Lifting up Jesus Christ as King, and equipping His people to be all He has called them to be.

4:14 Having then a great high priest who has passed through the heavens, Jesus, the Son of God, let’s hold tightly to our confession.

Having taken nearly two chapters to discuss first the superiority of Christ over Moses, and then the necessity for God’s people to enter His rest, the writer now jumps back to the point he started out to make at the end of chapter 2 and the beginning of chapter 3: we have a high priest.

As he will go on to show in the following chapters, however, this high priest is quite unlike, and in every way superior to, the high priests of the old dispensation. Back in 2:17 he showed that this high priest has been made like us in every way, in order to identify with us and make reconciliation for us.

Since the writer has for the last chapter and a half been laboring the point that we must not fail to enter God’s rest through disobedience and unbelief, we must at this point ask how Christ as our high priest relates to entering that rest. In 1:3 the writer told us that “when He had by Himself purged our sins, [He] sat down on the right hand of the Majesty on high …”

Just as God labored in creation, then rested, so Christ labored in redemption, then rested. He has not only borne our sins, sicknesses and sorrows in His death, but in His resurrection and ascension He has entered into rest on our behalf. All the more reason why we should not fail to enter that rest for ourselves.

… who has passed through the heavens …

It is not just that Christ has returned to the position that, as God, had been His for all eternity. No, something far greater has happened: He has entered heaven as Man. He has entered heaven as our high priest. Forever more, there is a Man seated at the right hand of the Father.

Christ’s role as out high priest did not cease at His death. For all eternity, He continues to represent us to the Father. What’s more, His sacrifice is effective for all eternity. Having been offered once, it does not have to be repeated, but goes on forever providing forgiveness and reconciliation for mankind.

… let’s hold tightly to our confession.

It has been truly said that the Christian life is not just a step, but a walk. Yes, we take that first step when we repent of our sin and surrender our lives to Jesus Christ as our Lord and Saviour. We profess our belief in Him and our desire to follow and serve Him. But then we have to walk in it. We have to hold on to the things that we have said we believe, even when everything around us is pushing us in the other direction.
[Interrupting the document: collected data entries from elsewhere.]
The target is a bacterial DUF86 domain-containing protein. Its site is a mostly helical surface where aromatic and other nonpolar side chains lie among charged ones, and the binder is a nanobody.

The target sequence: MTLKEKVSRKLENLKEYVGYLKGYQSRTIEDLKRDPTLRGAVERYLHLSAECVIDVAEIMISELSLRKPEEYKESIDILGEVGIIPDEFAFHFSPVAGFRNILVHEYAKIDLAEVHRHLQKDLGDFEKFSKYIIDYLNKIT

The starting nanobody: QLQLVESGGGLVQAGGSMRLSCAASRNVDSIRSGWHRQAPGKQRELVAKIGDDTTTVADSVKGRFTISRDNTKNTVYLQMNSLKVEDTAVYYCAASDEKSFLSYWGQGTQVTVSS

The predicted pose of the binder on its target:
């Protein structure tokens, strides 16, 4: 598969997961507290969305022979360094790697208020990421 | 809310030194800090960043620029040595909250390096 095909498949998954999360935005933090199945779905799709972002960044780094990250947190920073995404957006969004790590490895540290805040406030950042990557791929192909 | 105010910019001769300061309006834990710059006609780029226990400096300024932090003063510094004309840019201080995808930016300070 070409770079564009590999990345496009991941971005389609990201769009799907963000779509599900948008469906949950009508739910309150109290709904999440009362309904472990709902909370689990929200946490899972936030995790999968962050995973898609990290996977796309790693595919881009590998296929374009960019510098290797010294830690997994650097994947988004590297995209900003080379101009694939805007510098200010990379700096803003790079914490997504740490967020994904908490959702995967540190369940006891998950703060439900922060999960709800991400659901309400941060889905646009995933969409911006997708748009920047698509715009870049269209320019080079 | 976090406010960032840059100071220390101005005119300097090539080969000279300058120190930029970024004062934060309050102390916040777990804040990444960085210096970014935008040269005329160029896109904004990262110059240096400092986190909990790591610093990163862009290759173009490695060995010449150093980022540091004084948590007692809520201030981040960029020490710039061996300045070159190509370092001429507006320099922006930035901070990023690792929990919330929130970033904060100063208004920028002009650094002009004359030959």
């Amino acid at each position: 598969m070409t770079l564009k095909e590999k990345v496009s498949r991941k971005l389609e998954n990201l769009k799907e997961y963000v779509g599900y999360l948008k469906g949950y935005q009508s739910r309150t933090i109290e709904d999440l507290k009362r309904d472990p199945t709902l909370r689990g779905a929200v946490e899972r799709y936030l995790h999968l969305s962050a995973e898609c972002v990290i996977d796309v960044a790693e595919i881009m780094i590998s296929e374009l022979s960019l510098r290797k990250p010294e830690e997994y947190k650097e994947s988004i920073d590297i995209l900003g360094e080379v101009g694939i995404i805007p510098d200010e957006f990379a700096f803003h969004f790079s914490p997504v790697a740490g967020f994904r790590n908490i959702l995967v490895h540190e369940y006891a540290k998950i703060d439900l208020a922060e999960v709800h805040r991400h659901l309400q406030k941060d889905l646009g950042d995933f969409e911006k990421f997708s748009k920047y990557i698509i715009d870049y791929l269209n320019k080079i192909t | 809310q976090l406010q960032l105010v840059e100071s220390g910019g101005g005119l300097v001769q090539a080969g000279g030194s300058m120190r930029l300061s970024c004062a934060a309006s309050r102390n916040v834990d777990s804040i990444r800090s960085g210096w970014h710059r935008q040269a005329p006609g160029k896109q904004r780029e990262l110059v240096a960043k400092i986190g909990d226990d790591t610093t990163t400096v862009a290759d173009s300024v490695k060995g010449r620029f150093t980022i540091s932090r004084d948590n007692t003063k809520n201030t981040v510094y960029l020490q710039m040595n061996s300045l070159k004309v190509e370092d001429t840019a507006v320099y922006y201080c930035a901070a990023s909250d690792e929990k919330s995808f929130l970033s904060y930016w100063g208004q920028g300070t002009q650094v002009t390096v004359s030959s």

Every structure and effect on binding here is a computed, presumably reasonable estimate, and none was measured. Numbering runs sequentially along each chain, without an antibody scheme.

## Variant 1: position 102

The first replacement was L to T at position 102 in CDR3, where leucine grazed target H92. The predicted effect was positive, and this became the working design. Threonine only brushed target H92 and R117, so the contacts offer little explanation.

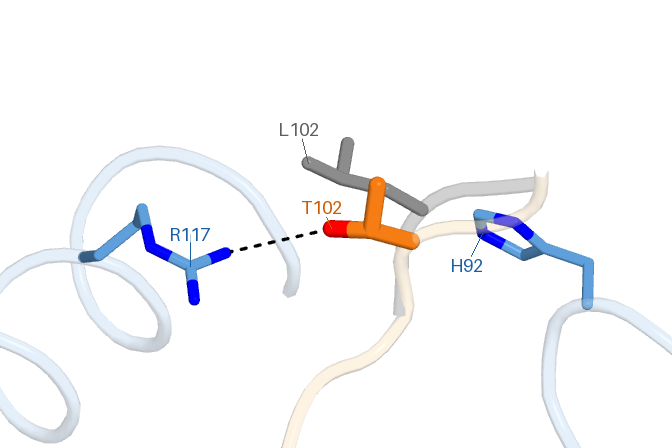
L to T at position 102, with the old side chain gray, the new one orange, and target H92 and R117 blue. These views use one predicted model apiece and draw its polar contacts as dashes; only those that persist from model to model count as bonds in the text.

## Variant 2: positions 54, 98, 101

It is so easy to fall back into struggle; to fall back into trying to be good enough by our own strength, or to conform to some external form of legalism. It is so easy to fall into unbelief concerning the things that God has promised, or into disobedience concerning the things that He has required of us.

That’s when we need to remember our high priest: remember that He has already completed the work of redemption, as surely as God completed the work of creation; and that He is now at rest even whilst continuing His priestly role on our behalf, therefore we can rest in Him whilst allowing His Spirit to continue to work in us and through us.